For the Record.

AuthorLayne, Christopher

Through inept diplomacy and strategic miscalculation, the Clinton administration bears much of the responsibility for Kosovo's humanitarian crisis and for the Kosovo Liberation Army's (KLA) subsequent emergence as the dominant political force in Kosovo. Naturally, the administration has denied that its policies have had these adverse consequences, and it has been especially sensitive to the charge that its actions were in any way connected with the mass exodus of ethnic Albanians from Kosovo. Given the scale of the catastrophe in Kosovo, the Clinton administration's defensiveness is understandable. But despite its efforts at spin and "perception management", the facts are clear. As the great baseball manager Casey Stengel once said, "You could look it up."

The historical background of the Kosovo crisis is complex, but the immediate cause of the Kosovo war is readily identifiable: the irreconcilable aims of Serbia and the province's ethnic Albanians. Constituting the overwhelming majority of the province's population, Kosovo's ethnic Albanians invoked the principle of national self-determination and sought complete independence from Serbia. The Serbs, invoking the principle of national sovereignty, rejected an independent Kosovo because the province has deep historical and cultural significance to them.

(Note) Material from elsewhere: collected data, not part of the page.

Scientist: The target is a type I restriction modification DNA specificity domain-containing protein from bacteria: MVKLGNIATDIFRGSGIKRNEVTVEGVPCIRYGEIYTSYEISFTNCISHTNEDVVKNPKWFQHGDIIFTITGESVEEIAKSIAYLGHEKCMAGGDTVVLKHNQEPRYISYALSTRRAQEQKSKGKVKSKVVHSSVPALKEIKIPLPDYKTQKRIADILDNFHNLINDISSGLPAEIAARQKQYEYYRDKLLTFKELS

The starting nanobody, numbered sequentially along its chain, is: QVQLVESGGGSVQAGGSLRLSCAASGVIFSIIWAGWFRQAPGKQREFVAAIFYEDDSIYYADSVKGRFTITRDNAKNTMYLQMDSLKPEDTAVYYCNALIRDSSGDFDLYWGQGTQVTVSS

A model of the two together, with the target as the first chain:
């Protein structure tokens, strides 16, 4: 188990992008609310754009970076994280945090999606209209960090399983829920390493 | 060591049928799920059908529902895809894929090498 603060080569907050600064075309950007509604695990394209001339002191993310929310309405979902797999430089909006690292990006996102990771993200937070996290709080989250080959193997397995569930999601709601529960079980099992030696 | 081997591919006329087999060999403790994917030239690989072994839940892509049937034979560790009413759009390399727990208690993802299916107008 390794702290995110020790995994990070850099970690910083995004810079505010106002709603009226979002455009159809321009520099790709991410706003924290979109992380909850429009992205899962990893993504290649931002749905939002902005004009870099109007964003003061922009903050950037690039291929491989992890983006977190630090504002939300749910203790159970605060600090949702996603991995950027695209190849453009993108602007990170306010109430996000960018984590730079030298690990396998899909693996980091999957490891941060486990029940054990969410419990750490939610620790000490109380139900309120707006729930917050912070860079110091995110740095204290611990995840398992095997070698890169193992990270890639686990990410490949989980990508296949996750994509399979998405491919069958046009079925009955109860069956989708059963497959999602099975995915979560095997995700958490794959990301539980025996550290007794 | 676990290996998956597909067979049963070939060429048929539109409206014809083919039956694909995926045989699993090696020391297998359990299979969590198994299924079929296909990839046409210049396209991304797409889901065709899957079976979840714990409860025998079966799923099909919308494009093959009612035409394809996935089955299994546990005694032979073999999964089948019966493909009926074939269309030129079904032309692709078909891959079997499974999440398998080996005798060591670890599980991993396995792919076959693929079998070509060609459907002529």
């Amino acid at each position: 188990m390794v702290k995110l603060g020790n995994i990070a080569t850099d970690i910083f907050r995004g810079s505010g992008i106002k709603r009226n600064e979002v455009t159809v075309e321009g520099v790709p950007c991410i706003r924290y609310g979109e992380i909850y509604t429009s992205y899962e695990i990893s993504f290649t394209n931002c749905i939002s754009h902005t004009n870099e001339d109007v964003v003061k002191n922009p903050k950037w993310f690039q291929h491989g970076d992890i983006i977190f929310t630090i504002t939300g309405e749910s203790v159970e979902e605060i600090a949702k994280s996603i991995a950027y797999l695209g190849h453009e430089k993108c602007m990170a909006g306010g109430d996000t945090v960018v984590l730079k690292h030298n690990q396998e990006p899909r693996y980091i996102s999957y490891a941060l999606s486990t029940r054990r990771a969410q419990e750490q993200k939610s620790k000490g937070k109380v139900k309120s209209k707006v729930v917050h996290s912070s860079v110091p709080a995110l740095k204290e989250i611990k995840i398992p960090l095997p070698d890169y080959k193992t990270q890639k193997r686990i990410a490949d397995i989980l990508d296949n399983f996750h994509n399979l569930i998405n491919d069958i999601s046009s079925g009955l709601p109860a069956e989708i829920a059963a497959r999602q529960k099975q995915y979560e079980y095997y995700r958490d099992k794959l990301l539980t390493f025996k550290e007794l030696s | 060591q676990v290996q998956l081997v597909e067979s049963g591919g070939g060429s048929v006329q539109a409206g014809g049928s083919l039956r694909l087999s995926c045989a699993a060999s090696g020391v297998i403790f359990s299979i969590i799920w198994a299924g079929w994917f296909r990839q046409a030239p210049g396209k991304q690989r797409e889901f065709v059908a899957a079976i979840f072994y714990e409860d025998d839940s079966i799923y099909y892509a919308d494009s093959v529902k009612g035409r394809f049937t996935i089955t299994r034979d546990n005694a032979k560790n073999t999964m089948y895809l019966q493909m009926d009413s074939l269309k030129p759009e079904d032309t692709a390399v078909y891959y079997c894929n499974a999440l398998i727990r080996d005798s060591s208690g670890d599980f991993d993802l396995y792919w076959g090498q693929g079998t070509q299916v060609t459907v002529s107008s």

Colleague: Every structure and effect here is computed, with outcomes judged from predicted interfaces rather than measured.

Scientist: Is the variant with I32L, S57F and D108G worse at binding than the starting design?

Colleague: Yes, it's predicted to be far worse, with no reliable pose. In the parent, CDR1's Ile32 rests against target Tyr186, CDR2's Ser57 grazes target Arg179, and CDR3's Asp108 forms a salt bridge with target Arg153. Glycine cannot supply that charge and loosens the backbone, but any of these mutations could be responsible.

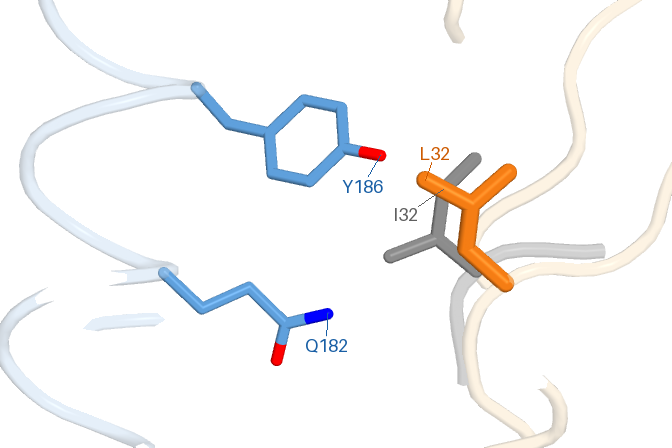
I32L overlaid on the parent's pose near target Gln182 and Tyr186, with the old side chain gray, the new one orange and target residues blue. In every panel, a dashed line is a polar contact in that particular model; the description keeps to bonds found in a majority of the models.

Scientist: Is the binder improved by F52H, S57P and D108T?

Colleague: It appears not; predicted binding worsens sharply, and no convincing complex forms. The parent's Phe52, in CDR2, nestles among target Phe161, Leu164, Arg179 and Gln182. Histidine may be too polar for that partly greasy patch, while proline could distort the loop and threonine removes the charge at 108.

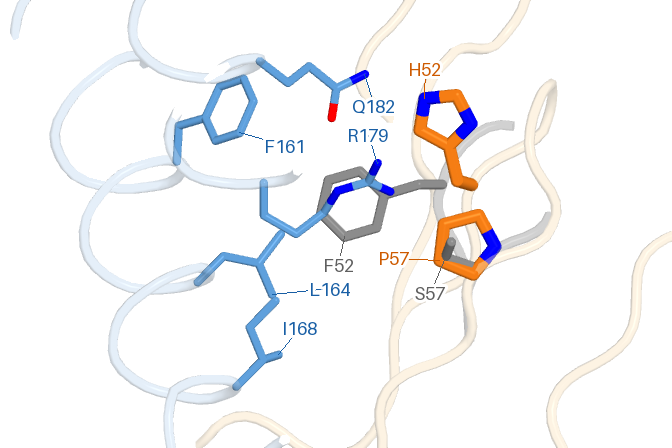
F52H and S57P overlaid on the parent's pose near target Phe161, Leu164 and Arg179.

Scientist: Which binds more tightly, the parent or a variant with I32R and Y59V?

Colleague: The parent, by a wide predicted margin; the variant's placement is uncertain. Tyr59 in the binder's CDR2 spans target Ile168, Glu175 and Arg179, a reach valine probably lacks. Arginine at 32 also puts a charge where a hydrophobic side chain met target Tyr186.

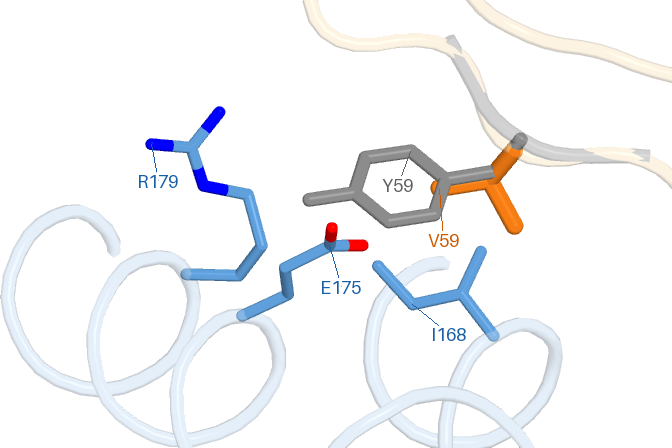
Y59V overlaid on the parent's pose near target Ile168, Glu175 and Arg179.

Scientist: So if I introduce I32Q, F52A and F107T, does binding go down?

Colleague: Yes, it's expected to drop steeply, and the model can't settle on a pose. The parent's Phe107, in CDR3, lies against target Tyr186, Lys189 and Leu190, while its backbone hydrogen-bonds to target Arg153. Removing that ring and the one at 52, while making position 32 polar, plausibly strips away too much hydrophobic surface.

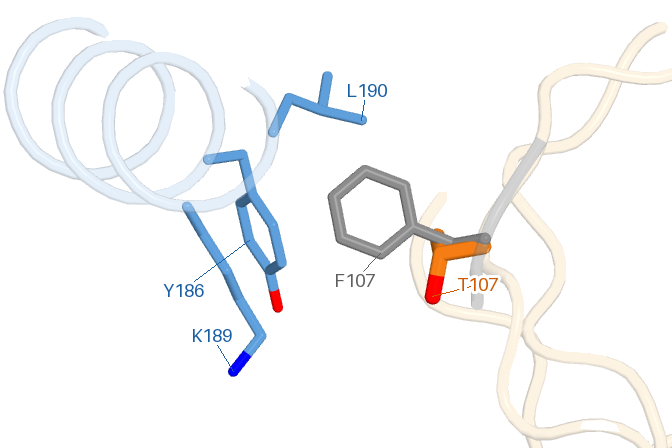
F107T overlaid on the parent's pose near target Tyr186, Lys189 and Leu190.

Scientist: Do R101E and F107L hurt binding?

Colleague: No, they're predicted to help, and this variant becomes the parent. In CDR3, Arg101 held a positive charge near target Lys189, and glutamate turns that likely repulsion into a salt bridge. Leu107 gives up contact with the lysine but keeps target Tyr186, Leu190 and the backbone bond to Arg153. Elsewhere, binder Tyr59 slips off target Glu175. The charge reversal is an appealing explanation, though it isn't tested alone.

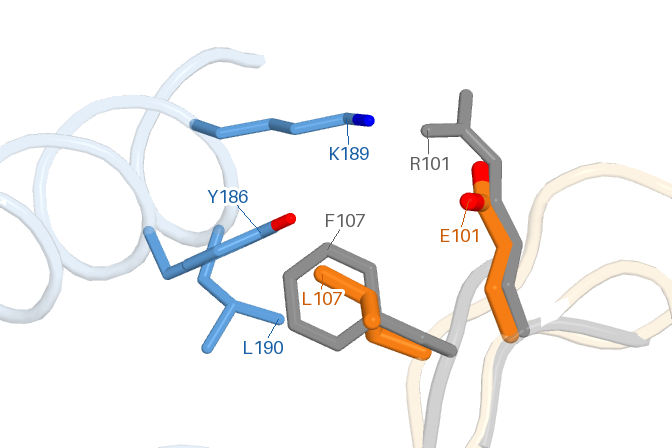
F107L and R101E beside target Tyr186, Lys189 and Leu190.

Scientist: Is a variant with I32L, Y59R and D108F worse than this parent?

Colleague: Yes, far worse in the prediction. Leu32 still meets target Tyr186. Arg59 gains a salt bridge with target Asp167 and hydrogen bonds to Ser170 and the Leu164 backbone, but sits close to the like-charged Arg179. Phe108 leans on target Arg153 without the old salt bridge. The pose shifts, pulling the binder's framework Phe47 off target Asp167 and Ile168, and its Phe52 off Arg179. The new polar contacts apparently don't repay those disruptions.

In 1998, frustrated by the failure of nonviolent political methods to advance the cause of Kosovo's independence, the KLA emerged on the scene. As a classic armed national liberation movement, the KLA was committed to gaining independence for Kosovo by waging guerilla war against Serbia. It attacked Serbian police, assassinated Serbian officials in Kosovo, and targeted various government buildings and installations.(1) The Serb response - a brutal military crackdown on KLA strongholds in rural Kosovo - added more fuel to a spiral of rising violence. In October of that same year, fearing that the conflict could spill over and destabilize the Balkans, the United States and NATO used the threat of air strikes to compel Belgrade to withdraw troops from Kosovo and accept an internationally monitored ceasefire.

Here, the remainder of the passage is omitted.